We also identified increases in alpha frequency phase-locking during stimulus onset and offset and a decrease in theta frequency phase-locking synchronous with stimulus offset in FXS compared to controls. The increased alpha phase-locking is consistent with previous findings of increased amplitude early ERP components in response to brief auditory stimuli in FXS [26, 40, 41]. Decreased theta frequency phase-locking simultaneous to stimulus offset is a novel finding in FXS. Given the role of theta-gamma coupling in network inhibition, this theta burst at stimulus offset for healthy controls may represent activation to prepare for the inhibition required to stop the gamma oscillations when the chirp stimulus stops, a mechanism which may be deficient in FXS.

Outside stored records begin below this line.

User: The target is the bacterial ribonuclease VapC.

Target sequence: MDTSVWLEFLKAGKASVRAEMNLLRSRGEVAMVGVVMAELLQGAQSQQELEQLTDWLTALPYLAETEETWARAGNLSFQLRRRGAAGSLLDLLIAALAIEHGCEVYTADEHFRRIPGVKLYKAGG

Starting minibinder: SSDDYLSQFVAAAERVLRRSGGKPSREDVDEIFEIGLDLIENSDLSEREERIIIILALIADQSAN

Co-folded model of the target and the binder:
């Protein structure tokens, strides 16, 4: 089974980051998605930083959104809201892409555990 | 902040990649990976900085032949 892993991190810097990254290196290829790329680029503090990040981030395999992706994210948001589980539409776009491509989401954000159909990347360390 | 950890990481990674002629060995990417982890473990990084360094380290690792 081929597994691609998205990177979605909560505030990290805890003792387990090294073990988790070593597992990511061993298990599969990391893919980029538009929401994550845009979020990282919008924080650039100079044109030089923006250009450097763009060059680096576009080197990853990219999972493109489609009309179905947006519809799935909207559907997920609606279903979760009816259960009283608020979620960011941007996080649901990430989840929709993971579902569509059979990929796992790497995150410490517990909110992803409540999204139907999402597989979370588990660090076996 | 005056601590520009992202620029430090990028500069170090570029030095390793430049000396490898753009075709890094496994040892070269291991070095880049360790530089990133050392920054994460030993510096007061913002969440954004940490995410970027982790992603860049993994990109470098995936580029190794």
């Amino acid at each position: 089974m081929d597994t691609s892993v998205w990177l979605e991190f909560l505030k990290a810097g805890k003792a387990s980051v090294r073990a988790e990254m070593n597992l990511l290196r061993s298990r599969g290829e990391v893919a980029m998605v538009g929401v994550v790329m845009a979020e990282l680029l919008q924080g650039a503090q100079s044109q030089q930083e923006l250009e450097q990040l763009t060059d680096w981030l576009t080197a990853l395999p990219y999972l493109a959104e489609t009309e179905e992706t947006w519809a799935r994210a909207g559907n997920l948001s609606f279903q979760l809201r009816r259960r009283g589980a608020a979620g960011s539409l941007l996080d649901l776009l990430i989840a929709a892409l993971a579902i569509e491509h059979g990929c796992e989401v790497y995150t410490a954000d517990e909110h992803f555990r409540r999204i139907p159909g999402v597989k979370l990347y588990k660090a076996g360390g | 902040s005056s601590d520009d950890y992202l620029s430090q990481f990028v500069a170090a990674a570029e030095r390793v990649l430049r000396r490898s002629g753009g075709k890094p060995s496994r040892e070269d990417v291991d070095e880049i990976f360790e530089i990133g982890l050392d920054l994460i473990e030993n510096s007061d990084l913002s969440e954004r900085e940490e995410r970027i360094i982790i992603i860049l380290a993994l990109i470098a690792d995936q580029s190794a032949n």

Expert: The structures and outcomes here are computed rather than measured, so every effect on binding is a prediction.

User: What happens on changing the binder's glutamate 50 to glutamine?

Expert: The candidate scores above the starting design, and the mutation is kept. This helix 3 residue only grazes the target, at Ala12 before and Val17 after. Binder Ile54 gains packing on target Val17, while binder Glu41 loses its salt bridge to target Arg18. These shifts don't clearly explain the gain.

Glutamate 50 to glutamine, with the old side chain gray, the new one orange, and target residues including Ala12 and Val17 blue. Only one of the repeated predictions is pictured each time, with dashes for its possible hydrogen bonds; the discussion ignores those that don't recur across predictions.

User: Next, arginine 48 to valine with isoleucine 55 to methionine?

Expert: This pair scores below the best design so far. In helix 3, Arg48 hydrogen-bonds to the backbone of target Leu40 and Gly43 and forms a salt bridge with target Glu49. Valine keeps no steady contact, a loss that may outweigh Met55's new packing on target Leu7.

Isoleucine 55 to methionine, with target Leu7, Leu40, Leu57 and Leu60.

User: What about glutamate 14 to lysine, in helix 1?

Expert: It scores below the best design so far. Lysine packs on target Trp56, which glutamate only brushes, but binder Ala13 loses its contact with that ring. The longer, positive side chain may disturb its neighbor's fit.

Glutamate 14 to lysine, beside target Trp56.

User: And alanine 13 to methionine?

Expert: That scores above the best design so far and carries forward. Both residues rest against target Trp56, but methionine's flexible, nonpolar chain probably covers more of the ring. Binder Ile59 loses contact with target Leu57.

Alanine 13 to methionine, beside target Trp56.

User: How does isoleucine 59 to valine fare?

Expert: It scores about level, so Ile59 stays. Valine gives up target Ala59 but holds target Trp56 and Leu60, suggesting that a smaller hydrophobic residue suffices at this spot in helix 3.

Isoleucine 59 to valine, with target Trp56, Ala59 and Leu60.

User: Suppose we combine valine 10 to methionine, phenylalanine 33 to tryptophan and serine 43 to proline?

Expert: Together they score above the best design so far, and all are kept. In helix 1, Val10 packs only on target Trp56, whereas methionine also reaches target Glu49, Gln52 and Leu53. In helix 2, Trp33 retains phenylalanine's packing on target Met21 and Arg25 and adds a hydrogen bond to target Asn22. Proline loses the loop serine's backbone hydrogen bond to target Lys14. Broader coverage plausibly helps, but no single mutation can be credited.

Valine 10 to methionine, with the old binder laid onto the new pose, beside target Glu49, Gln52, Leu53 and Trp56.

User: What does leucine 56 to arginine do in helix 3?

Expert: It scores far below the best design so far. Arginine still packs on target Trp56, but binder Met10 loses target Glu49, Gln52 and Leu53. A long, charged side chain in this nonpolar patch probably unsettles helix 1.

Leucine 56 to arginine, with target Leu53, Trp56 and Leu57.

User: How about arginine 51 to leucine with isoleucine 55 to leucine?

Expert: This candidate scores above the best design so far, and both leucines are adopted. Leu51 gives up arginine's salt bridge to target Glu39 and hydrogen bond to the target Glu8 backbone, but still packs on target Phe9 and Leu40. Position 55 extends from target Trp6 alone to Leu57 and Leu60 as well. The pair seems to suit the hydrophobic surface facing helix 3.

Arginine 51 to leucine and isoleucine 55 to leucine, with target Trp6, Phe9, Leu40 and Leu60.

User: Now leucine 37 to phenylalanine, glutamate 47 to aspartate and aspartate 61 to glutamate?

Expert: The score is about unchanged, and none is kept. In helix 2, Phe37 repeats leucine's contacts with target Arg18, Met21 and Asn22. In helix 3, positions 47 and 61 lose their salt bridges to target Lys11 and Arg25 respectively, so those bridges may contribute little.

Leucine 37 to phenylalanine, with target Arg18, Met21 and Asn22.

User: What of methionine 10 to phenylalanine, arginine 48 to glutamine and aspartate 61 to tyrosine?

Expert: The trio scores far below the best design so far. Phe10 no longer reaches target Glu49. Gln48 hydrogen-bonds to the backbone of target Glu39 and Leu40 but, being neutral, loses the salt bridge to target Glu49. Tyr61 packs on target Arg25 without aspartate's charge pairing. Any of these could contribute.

Preclinical work in Fmr1 knockout mice has related increased gamma excitability to decreased excitatory drive on fast-spiking inhibitory interneurons, resulting in increased and poorly synchronized pyramidal cell firing in the gamma range [5]. Decreased activation of fast-spiking inhibitory interneurons, which synchronize gamma activity via projections from inhibitory neurons onto multiple pyramidal neurons, has been proposed as a mechanism for heightened neocortical excitability in FXS [5]. Poorly organized inhibitory drive onto pyramidal cells in auditory cortex from fast-spiking interneurons that control gamma synchronization could account for the pattern we observed of increased gamma power, suggesting increased high-frequency firing of excitatory pyramidal neurons (noise) but with less coherent organization (phase-locking) in response to sensory stimulation. This pattern of alterations may contribute to previously reported decreases in transient gamma phase-locking [13]. Given the similar network dynamics observed in Fmr1 rodent models [5, 7, 14, 44], findings reported here may not only extend mouse model concepts to FXS patients, but suggest that neurophysiological measures may be useful for tracking this local circuit deficit in both mouse models and patients to foster direct translational drug development for this neurodevelopmental disorder.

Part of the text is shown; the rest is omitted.